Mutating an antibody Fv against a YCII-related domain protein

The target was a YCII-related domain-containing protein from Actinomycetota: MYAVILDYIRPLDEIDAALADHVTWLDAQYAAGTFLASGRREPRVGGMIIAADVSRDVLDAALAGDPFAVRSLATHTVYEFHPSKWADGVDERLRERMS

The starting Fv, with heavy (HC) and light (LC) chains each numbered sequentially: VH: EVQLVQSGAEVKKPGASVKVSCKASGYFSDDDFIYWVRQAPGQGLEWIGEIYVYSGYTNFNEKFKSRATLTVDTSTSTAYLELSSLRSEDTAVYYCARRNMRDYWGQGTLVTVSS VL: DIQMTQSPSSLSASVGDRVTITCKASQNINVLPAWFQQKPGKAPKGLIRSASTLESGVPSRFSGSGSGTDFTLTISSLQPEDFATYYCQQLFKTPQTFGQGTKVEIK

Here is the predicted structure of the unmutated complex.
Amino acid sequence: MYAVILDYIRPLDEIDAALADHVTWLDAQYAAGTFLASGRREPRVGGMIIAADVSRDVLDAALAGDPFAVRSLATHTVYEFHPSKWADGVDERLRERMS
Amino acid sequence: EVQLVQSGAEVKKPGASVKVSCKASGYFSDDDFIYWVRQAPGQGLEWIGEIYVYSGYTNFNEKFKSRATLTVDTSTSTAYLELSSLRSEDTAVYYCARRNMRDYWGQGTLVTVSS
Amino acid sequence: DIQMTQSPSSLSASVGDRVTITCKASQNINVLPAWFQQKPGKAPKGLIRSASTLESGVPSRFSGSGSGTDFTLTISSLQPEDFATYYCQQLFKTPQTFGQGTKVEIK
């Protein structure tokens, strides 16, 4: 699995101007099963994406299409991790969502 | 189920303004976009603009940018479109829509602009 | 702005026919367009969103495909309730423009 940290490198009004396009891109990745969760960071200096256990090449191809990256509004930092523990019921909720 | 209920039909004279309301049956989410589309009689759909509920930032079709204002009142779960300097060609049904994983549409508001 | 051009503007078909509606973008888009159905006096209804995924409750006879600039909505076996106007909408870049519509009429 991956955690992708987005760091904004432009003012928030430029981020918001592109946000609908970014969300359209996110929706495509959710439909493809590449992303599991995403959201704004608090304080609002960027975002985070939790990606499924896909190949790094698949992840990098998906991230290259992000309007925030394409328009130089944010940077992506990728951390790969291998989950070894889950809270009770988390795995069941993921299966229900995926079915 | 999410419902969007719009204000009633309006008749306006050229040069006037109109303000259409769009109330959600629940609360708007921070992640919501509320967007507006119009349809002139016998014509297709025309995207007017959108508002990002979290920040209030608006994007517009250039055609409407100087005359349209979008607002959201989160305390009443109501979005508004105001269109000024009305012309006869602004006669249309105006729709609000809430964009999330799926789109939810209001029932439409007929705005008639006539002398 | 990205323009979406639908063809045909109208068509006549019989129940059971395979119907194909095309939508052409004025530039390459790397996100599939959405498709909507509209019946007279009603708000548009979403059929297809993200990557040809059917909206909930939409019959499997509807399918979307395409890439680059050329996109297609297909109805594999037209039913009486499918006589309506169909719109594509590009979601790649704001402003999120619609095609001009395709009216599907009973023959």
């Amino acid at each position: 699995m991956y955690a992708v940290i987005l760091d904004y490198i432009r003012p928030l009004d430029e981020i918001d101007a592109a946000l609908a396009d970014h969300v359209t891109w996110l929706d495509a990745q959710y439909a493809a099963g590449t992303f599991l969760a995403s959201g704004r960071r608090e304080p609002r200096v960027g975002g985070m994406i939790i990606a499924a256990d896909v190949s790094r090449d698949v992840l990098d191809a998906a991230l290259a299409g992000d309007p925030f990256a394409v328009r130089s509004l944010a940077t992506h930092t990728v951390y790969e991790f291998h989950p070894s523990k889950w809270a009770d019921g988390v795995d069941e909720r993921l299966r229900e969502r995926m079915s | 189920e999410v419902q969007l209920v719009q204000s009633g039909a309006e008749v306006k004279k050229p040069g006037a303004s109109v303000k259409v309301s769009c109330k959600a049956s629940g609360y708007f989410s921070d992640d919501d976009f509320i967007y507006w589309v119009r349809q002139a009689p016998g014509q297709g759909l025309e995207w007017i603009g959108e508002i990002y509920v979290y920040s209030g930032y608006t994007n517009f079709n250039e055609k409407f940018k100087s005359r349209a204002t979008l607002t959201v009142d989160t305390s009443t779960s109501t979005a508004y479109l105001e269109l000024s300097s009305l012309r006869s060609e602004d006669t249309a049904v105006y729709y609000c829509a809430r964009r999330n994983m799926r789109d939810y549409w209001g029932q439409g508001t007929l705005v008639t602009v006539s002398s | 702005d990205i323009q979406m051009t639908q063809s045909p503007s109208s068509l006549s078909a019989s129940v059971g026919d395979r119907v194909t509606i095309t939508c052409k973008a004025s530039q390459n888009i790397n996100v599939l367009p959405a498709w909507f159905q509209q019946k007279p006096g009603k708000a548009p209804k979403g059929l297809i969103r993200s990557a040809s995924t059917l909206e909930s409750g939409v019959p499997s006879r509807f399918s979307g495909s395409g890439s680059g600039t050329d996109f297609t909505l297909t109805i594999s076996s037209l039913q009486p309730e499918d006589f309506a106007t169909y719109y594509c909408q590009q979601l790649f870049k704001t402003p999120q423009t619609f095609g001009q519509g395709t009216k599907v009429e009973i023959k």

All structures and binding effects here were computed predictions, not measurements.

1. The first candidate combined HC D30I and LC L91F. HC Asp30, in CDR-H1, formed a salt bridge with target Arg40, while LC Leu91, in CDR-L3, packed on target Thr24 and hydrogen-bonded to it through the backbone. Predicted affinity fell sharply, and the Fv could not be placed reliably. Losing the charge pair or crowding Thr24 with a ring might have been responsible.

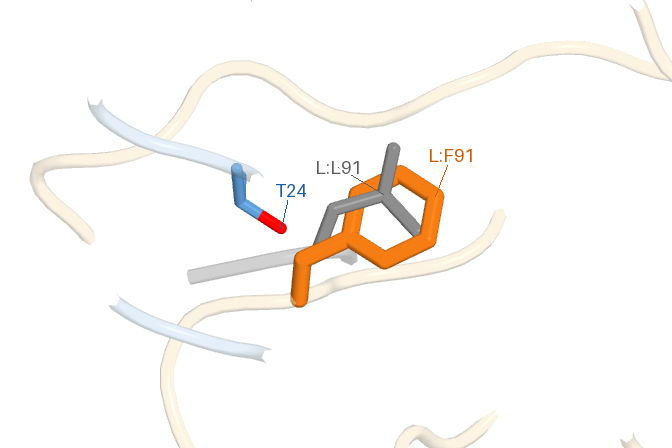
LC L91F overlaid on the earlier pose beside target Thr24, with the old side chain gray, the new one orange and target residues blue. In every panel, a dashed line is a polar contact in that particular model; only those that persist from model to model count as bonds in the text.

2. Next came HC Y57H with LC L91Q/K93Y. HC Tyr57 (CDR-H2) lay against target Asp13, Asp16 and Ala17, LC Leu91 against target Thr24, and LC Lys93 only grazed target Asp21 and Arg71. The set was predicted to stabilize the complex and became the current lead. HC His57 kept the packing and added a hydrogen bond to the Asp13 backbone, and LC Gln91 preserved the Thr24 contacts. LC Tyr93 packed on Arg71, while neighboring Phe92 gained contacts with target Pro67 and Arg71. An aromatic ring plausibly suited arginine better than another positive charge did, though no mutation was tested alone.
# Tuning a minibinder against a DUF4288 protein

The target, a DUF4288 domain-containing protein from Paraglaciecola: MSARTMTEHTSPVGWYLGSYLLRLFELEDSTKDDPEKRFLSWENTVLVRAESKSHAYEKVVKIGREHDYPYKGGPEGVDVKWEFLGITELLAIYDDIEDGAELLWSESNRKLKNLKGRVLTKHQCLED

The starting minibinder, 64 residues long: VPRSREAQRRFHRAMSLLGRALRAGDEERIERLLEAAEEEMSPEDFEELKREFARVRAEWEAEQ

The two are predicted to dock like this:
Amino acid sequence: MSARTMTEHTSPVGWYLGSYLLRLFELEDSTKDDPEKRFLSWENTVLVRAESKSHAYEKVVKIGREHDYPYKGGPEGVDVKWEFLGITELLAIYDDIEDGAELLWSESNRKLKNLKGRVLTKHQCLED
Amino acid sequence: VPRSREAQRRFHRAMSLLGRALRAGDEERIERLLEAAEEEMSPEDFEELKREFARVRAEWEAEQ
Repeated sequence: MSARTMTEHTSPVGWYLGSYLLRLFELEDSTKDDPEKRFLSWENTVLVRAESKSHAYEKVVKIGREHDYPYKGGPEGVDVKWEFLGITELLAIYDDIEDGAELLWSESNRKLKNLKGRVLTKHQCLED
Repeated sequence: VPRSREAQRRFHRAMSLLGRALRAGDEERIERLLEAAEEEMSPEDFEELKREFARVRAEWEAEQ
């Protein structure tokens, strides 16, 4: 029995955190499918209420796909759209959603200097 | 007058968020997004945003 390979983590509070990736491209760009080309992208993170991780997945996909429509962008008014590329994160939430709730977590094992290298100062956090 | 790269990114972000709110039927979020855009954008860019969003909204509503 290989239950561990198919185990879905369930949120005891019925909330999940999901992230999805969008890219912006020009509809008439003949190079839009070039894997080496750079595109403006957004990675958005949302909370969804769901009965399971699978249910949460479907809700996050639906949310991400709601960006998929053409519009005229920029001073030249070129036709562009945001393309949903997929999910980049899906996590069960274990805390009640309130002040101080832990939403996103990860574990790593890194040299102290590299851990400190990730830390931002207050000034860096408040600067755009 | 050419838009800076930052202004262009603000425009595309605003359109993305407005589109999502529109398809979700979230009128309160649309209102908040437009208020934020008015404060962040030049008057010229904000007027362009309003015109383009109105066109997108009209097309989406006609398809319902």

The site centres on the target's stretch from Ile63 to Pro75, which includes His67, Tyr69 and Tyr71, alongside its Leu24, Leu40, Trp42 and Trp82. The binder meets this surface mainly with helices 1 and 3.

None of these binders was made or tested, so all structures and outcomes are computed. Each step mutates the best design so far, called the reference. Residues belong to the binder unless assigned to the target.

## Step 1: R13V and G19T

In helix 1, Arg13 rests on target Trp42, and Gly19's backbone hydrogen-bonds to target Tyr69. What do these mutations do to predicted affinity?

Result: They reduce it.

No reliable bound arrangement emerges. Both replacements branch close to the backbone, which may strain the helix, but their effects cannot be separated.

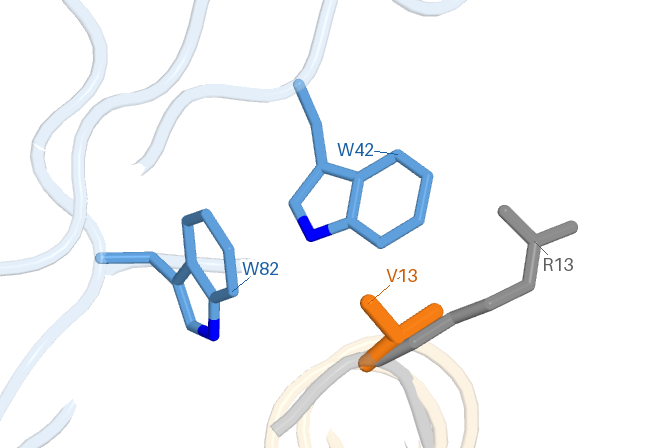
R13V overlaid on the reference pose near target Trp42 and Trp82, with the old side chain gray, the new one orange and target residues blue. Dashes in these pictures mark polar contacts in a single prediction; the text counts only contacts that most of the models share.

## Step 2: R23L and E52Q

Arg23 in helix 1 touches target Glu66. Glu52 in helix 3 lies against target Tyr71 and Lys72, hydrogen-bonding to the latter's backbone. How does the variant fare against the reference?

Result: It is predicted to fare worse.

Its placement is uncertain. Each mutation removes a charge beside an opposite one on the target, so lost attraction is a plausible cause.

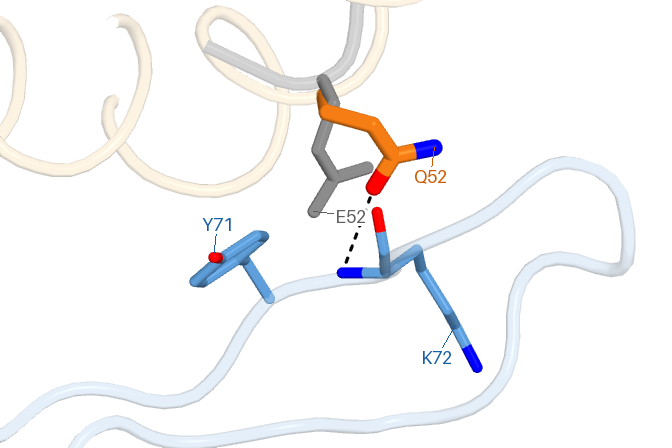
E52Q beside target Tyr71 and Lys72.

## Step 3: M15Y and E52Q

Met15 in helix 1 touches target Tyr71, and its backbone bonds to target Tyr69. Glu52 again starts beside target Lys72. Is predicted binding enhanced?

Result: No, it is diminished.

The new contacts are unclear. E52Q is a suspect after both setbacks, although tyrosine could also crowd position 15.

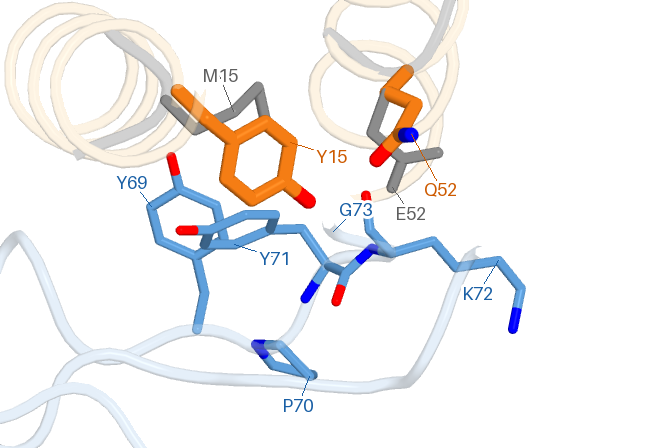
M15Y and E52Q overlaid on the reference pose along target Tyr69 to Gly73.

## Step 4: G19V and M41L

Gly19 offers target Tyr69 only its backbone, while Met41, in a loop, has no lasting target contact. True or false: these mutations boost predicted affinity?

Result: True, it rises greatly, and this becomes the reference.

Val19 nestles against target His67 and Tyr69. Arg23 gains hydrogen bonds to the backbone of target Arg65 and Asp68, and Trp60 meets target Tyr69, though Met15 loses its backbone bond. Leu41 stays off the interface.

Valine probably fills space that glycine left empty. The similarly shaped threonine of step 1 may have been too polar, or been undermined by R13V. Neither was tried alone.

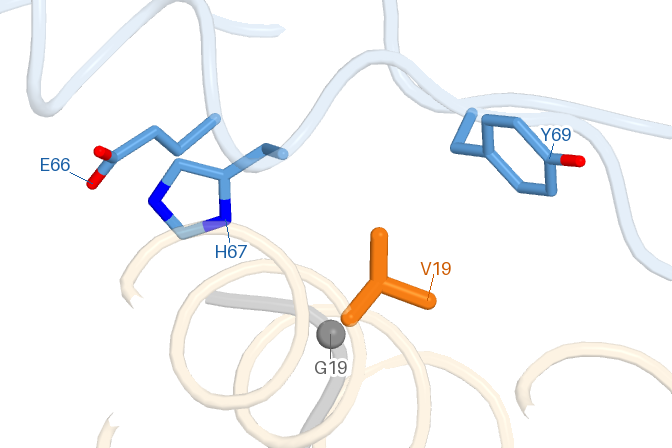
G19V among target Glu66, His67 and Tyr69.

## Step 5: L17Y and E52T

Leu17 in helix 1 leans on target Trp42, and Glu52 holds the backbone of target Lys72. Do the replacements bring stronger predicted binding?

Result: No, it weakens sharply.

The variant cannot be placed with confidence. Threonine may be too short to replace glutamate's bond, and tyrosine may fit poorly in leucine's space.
★ ★ ★
§ **WHAT THIS TASK INVOLVES**
Every line with "Repeated" in it should be copied from the entries.

§ **RESPONSE BOX**
Repeated sequence: MSARTMTEHTSPVGWYLGSYLLRLFELEDSTKDDPEKRFLSWENTVLVRAESKSHAYEKVVKIGREHDYPYKGGPEGVDVKWEFLGITELLAIYDDIEDGAELLWSESNRKLKNLKGRVLTKHQCLED
Repeated sequence: VPRSREAQRRFHRAMSLLGRALRAGDEERIERLLEAAEEEMSPEDFEELKREFARVRAEWEAEQ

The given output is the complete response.